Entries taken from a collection
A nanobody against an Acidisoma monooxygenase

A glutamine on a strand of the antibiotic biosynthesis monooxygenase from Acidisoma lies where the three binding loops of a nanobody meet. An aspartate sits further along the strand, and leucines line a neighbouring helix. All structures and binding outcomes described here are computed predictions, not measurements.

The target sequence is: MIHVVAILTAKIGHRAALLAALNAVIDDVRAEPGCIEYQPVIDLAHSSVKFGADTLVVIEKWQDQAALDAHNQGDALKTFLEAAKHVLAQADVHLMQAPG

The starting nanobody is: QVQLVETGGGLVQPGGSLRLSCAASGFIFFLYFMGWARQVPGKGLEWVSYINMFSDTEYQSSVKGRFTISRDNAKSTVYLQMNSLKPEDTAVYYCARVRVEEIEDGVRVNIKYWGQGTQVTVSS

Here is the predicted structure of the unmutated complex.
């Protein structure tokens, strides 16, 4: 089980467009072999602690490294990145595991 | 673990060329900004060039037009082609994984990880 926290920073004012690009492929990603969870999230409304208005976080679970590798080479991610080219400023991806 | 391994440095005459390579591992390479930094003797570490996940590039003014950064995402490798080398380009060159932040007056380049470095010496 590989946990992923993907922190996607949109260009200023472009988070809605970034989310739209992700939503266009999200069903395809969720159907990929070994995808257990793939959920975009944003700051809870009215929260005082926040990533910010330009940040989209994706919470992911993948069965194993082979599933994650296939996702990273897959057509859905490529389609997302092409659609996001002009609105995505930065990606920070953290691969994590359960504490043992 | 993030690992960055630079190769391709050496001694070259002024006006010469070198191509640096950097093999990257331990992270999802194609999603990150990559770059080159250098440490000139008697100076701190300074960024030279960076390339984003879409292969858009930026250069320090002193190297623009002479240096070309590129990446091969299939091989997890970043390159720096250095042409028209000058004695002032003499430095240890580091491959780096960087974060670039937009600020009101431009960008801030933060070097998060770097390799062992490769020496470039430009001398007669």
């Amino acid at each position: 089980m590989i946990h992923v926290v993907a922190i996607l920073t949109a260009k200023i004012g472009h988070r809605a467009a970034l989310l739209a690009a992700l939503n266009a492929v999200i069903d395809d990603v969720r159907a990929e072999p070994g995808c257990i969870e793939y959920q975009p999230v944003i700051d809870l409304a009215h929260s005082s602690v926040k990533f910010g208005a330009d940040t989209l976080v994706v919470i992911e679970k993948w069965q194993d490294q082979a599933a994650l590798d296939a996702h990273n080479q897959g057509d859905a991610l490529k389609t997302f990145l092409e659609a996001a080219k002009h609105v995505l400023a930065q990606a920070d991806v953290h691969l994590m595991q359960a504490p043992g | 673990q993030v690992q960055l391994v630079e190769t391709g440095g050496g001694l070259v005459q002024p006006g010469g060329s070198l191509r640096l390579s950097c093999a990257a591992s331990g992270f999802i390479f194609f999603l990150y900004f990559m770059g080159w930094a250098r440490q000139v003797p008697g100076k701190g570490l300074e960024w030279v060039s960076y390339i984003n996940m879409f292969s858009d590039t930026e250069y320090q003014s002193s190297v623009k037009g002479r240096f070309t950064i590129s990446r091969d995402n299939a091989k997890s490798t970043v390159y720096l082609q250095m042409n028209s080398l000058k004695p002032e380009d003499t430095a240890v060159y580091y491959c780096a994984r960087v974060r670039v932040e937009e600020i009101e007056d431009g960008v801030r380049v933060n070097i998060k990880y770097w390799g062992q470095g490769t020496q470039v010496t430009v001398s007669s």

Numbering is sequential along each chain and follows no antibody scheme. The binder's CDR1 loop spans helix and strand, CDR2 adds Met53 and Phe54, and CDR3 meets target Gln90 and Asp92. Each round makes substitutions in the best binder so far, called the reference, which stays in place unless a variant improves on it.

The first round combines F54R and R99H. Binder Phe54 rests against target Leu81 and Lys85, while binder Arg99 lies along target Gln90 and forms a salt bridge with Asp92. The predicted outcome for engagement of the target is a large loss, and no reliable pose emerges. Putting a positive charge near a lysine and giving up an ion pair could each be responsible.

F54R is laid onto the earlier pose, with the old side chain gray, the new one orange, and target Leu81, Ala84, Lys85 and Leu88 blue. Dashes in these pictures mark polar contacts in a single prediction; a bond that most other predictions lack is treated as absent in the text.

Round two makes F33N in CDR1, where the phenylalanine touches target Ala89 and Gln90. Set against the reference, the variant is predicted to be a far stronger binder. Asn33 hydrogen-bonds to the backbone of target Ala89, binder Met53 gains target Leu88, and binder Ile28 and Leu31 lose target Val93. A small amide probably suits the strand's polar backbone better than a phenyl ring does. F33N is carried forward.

*WHAT YOU NEED TO DO*
Reproduce exactly every line that sits between the start of the entries and the line bearing "Here is the", counting both of those lines.

*EXERCISE ANSWER*
A nanobody against an Acidisoma monooxygenase

A glutamine on a strand of the antibiotic biosynthesis monooxygenase from Acidisoma lies where the three binding loops of a nanobody meet. An aspartate sits further along the strand, and leucines line a neighbouring helix. All structures and binding outcomes described here are computed predictions, not measurements.

The target sequence is: MIHVVAILTAKIGHRAALLAALNAVIDDVRAEPGCIEYQPVIDLAHSSVKFGADTLVVIEKWQDQAALDAHNQGDALKTFLEAAKHVLAQADVHLMQAPG

The starting nanobody is: QVQLVETGGGLVQPGGSLRLSCAASGFIFFLYFMGWARQVPGKGLEWVSYINMFSDTEYQSSVKGRFTISRDNAKSTVYLQMNSLKPEDTAVYYCARVRVEEIEDGVRVNIKYWGQGTQVTVSS

Here is the predicted structure of the unmutated complex.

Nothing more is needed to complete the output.